Veredelaars brengen steeds meer phytophthoraresistente aardappelrassen op de markt. Telers zetten zeer regelmatig gewasbeschermingsmiddelen in tegen de aardappelziekte. Met resistenties kan dat veel minder vaak, maar waakzaamheid blijft van belang.

Met het gebruik van die resistente rassen mag de aandacht voor de aardappelziekte niet verslappen, stellen teeltexperts. Met zogenaamd resistentiemanagement voorkomt de teler doorbraak van de resistenties. Via het programma BioImpuls werken veredelaars aan het stapelen van resistenties in nieuwe aardappelrassen. Die stapeling is een methode om te voorkomen dat de ziekteverwekker eenvoudig door de resistentie heen breekt. Toch is alleen resistentie niet genoeg om de ziekte weg te houden en phytophthora zal later in het seizoen toch zichtbaar zijn, zelfs in resistente rassen.

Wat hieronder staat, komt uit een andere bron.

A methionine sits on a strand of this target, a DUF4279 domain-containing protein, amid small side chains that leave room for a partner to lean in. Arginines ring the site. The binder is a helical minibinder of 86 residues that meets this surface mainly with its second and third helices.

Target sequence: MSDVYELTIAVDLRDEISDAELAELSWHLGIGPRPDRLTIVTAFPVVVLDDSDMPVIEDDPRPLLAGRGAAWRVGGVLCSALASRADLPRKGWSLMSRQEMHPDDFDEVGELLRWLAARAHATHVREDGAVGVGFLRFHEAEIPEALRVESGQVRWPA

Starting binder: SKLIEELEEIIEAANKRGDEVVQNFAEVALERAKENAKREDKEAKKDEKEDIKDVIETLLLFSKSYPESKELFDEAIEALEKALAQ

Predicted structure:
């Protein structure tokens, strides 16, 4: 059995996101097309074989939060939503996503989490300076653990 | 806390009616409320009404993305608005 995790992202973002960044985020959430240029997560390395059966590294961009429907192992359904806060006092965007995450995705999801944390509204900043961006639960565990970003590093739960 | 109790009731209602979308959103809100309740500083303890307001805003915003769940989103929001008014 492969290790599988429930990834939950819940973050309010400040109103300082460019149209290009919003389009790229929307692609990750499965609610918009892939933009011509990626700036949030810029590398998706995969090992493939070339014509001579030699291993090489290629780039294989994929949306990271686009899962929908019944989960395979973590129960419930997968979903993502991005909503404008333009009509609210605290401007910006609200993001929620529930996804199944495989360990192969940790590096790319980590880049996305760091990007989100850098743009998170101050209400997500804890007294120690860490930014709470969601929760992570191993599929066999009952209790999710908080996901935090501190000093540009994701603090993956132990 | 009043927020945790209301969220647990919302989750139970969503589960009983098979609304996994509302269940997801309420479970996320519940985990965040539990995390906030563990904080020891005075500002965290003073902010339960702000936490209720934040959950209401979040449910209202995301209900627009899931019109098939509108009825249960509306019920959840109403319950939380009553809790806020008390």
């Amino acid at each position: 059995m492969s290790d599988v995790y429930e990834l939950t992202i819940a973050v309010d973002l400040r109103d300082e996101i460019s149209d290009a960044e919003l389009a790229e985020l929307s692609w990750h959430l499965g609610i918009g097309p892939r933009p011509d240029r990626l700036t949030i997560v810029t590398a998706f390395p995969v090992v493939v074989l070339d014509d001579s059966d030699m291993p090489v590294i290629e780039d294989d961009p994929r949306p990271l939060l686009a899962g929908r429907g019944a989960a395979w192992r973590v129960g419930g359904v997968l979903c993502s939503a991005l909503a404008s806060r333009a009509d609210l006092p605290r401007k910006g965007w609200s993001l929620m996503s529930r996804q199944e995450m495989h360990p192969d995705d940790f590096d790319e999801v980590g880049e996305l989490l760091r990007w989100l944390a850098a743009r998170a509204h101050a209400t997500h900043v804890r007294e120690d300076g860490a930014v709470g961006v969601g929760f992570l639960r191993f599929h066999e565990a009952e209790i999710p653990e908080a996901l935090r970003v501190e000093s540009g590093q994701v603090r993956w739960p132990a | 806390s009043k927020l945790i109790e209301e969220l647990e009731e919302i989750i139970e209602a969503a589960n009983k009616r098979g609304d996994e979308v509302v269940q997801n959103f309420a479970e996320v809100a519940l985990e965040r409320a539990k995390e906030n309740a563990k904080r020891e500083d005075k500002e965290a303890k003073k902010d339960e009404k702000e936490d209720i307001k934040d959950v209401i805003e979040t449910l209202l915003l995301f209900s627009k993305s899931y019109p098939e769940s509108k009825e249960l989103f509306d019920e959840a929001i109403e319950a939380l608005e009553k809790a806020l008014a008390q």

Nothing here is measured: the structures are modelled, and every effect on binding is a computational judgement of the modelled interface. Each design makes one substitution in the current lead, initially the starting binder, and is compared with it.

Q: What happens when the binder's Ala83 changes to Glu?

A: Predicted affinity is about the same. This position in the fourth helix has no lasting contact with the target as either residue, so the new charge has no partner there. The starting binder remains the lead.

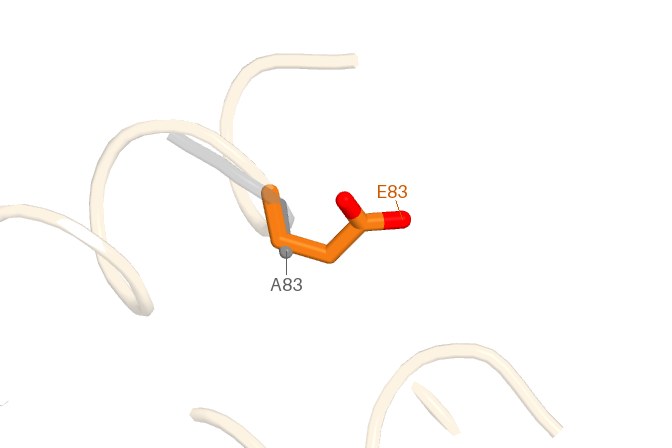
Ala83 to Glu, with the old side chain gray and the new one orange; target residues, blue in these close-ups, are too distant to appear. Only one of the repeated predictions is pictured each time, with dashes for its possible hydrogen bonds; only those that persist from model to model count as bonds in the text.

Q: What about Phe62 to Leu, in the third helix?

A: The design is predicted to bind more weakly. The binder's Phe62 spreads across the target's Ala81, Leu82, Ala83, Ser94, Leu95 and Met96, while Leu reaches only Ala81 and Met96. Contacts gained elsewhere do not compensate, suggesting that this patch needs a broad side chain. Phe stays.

Een aardappel die in de loop van juli richting afrijping gaat investeert zijn energie in de knolzetting en minder in de bescherming tegen ziektes. Daarom kan in de loop van de zomer de resistentie in een ras niet meer goed tot expressie komen.

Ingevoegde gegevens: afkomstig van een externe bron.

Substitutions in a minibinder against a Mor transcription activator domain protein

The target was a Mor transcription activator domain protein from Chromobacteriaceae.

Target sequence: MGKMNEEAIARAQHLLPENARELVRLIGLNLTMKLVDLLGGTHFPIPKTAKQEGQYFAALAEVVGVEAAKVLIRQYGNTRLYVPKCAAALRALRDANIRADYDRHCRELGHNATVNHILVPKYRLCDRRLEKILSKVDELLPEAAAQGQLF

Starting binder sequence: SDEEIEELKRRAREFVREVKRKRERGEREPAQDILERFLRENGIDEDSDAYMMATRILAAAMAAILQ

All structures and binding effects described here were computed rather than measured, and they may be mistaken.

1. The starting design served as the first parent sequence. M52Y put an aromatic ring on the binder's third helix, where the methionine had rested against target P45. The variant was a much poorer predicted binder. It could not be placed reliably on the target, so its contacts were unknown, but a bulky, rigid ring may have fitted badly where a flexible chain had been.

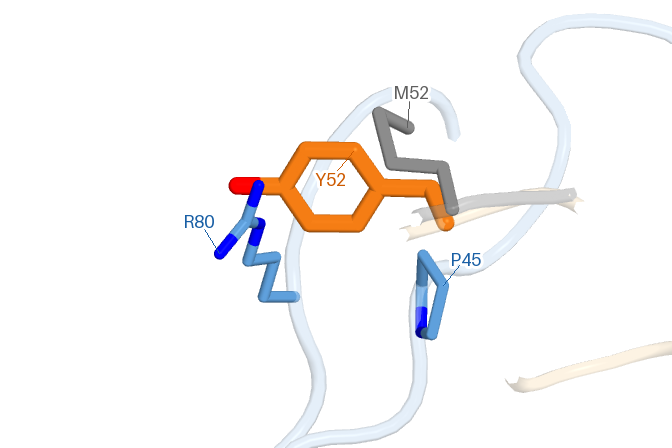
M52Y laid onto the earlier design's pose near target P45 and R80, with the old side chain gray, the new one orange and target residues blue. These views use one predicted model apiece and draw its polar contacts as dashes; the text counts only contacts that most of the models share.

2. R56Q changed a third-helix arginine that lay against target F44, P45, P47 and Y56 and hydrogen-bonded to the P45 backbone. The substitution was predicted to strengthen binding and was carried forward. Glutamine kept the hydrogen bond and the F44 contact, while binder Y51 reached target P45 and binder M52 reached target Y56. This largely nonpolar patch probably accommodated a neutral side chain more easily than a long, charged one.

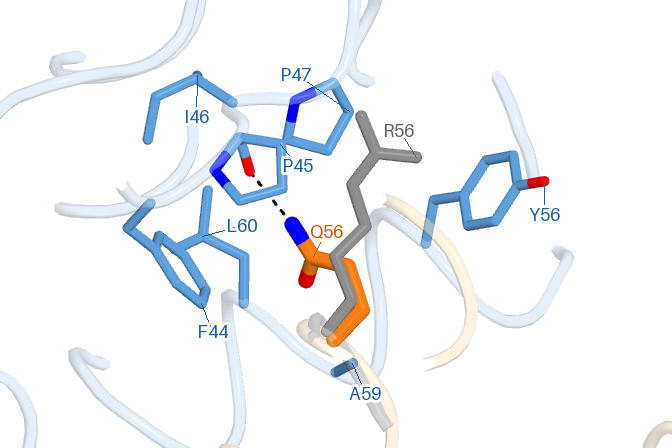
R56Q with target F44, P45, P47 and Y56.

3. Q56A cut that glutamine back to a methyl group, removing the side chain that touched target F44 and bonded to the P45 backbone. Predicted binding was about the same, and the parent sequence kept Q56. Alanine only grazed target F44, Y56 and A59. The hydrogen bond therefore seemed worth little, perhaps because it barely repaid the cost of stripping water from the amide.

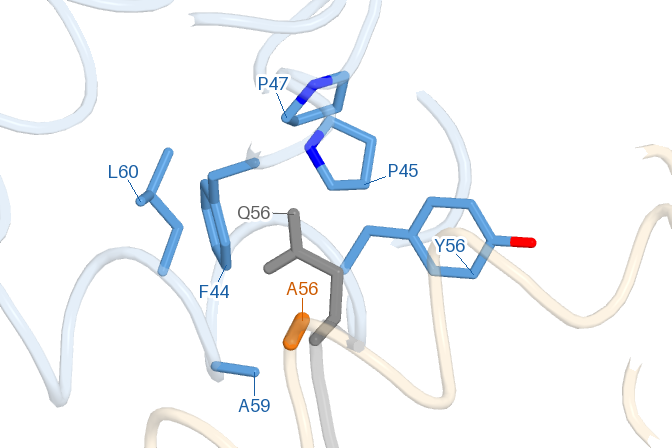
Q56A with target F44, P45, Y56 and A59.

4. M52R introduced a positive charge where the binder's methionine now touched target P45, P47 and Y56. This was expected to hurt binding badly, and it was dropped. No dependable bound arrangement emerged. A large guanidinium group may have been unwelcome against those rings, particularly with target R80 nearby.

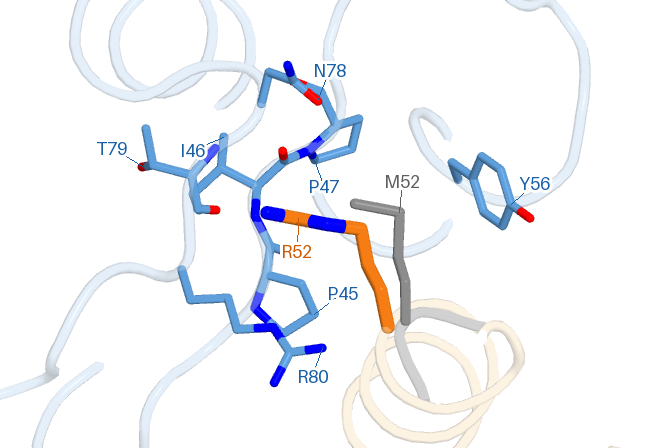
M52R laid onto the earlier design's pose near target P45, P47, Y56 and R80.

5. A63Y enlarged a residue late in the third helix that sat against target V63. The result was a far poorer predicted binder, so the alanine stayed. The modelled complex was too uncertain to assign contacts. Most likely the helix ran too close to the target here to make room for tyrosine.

Wageningen Universiteit en Research, Louis Bolk Instituut en Delphy deden ervaring op met de rassen. Ze volgden de teelt de afgelopen jaren en stelden een factsheet op met daarin aanwijzingen om met resistentiemanagement resistenties te bewaren en optreden van phytophthora terug te dringen.

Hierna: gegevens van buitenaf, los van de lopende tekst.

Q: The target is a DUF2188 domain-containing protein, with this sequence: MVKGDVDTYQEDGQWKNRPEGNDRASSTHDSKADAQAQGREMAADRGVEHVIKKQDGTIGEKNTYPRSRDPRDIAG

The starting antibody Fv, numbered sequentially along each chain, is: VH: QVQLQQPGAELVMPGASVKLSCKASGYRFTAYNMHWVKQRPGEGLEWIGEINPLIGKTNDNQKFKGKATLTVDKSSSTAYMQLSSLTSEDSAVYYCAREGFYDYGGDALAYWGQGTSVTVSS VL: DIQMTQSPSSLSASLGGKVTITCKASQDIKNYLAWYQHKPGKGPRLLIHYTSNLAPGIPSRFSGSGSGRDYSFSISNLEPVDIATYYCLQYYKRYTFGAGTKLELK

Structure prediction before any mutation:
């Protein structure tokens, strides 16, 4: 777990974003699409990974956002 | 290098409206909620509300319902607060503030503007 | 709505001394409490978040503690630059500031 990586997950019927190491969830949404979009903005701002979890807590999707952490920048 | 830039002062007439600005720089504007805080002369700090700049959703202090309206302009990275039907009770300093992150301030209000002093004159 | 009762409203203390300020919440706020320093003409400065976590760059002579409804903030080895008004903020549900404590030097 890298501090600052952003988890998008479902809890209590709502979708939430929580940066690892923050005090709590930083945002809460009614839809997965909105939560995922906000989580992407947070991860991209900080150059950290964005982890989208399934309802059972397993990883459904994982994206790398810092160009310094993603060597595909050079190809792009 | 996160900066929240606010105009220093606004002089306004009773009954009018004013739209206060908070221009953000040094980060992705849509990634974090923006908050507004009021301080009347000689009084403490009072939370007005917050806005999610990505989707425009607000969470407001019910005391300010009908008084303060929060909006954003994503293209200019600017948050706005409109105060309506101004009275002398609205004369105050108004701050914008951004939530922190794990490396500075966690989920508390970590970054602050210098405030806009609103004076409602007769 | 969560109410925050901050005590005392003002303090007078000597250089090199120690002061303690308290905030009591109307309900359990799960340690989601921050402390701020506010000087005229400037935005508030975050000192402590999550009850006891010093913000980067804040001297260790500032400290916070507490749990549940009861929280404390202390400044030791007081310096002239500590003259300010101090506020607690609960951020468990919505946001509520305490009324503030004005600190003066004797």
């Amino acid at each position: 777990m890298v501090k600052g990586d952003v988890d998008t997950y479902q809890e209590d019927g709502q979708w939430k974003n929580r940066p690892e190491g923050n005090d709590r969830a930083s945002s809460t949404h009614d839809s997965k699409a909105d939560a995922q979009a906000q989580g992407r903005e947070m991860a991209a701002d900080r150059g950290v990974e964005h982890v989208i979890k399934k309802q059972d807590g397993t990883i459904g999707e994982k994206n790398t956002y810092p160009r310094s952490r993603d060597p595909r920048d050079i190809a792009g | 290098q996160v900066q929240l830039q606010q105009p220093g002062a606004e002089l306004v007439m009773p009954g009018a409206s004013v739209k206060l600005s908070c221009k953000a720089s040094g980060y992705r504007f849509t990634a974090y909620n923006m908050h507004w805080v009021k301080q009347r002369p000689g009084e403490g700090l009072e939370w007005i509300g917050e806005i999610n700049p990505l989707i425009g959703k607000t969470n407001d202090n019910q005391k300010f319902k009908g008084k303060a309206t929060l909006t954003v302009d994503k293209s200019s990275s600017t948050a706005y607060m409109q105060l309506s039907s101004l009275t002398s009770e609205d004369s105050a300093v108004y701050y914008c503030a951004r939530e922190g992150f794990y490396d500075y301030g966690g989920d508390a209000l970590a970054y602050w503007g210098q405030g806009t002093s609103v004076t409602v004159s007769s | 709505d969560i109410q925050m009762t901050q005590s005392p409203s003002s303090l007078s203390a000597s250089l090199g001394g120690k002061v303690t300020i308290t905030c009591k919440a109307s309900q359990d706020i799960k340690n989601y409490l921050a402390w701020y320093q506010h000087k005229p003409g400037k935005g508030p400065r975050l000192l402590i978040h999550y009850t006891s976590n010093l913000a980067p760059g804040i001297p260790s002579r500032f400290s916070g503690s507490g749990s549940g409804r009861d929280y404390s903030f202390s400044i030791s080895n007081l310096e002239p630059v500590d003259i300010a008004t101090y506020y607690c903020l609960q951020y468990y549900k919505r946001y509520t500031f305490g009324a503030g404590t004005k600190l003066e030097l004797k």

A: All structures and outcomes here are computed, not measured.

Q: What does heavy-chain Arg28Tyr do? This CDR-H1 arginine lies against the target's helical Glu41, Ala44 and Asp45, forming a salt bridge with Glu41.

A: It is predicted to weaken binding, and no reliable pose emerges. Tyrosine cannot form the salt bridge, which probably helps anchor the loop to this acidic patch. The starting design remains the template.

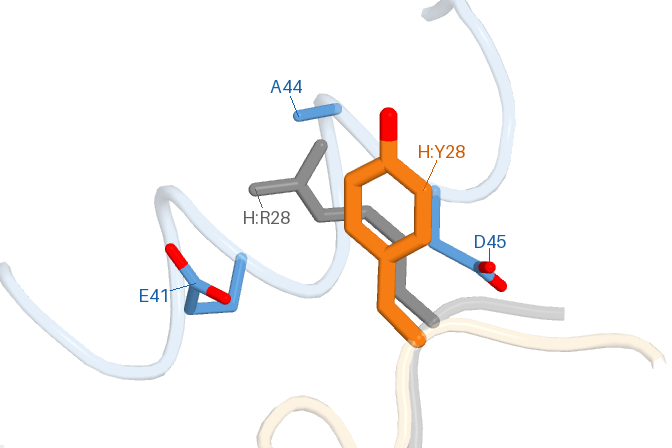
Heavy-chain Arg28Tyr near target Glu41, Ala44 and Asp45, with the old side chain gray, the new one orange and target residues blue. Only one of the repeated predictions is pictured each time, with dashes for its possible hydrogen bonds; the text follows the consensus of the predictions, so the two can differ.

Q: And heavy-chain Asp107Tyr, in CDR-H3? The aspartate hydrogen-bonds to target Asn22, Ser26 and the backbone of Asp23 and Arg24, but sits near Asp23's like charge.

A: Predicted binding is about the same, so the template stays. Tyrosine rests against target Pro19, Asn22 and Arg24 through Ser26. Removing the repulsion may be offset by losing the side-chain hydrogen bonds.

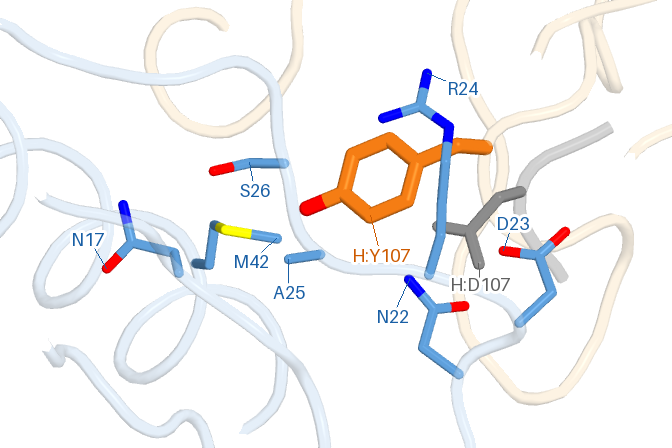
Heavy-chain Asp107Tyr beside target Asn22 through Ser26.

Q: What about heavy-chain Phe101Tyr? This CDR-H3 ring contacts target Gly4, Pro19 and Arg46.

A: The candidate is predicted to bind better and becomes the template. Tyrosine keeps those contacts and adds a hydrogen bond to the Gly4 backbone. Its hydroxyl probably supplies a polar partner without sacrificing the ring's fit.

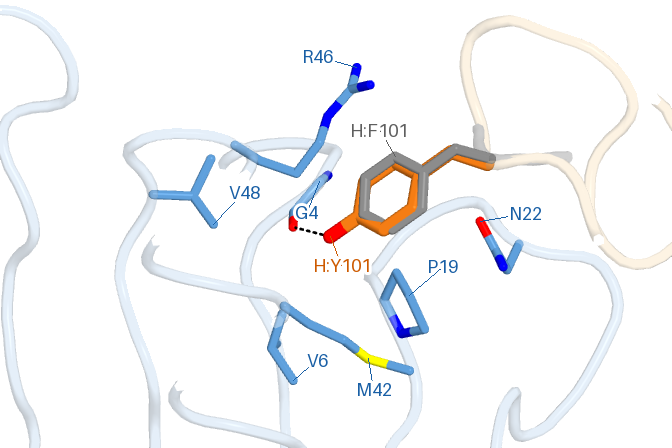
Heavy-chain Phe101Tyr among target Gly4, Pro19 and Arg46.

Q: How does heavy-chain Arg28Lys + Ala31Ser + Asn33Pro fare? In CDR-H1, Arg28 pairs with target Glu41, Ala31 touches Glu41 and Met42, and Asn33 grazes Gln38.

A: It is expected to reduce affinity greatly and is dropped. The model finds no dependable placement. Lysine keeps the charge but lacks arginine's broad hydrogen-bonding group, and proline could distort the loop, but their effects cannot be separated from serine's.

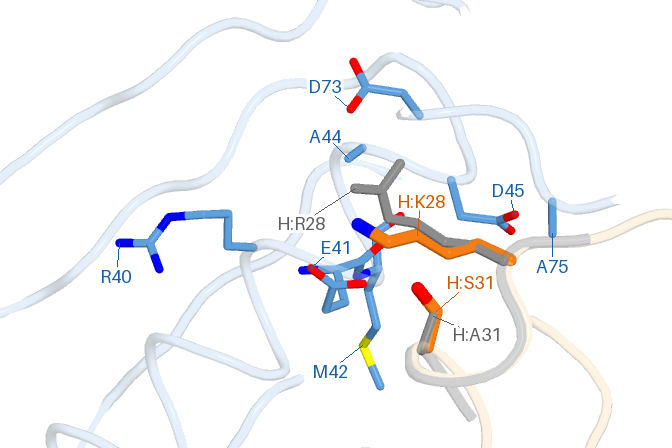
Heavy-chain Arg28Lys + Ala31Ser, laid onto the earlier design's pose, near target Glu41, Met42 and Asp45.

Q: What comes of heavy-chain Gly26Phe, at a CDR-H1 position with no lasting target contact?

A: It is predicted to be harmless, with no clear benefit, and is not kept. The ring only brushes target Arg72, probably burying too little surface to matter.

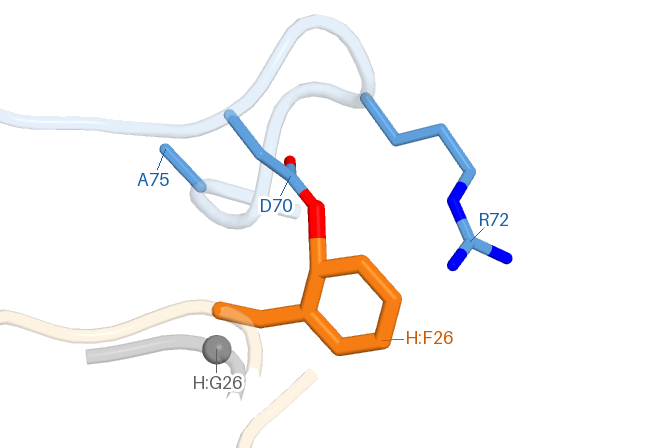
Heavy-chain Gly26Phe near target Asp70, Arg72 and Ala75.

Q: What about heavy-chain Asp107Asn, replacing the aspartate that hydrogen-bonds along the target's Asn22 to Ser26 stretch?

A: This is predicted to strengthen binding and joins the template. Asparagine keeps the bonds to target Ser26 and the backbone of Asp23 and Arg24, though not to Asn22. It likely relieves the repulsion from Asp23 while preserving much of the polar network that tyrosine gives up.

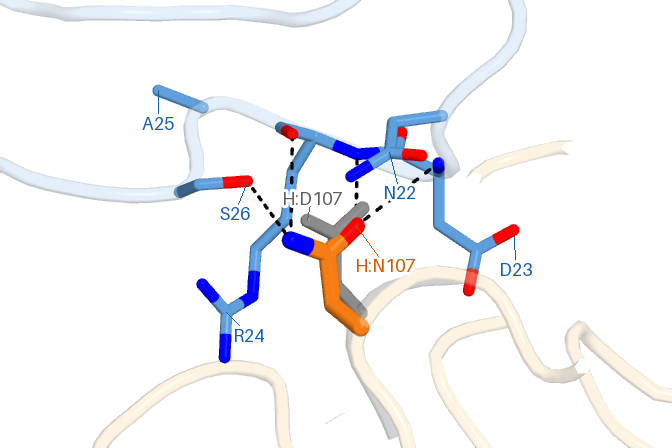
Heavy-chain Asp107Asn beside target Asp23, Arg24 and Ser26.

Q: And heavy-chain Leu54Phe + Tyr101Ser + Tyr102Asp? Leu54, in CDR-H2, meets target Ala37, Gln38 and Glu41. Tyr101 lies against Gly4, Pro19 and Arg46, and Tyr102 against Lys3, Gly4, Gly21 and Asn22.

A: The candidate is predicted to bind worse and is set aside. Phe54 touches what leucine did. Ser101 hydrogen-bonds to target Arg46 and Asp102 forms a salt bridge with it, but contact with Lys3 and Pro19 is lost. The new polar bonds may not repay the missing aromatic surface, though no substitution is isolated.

Volgens Maaike Raaijmakers van BioNext is het de bedoeling om dit jaar de robuuste aardappelrassen, rassen die resistent zijn of vroeg afrijpend en veldtolerant, onder alle telers te promoten. De focus verlegt zich dan van enkel biologische telers naar de gangbare telers. Resistentiemanagement is onderdeel van het verhaal daarbij.

Veldwaarnemingen

Telers dienen dus alert te zijn op optreden van de aardappelziekte in het veld. Regelmatig door het veld gaan is daarbij het eerste waar ze aan moeten denken. Bij gevaarlijk weer zijn waarnemingen om de paar dagen nodig, bij droog weer volstaat eens per week waarnemen. Volgens de factsheet is het vooral opletten geblazen bij sporulerende phytophthora.

Maatregelen bestaan uit het verwijderen, vernietigen en afdekken van haarden en aangetaste planten en van de buurplanten. Met een goed bewaarregime kan de teler overleven van de ziekte in de bewaarcel sterk beperken. Conclusie bij de teelt van phytophthoraresistente rassen is dat met de teelt daarvan de aandacht voor verspreiding van de ziekte van belang blijft.

De foto toont telers bij het proefveld voor robuuste aardappelrassen op SPNA-proefbedrijf Kollumerwaard.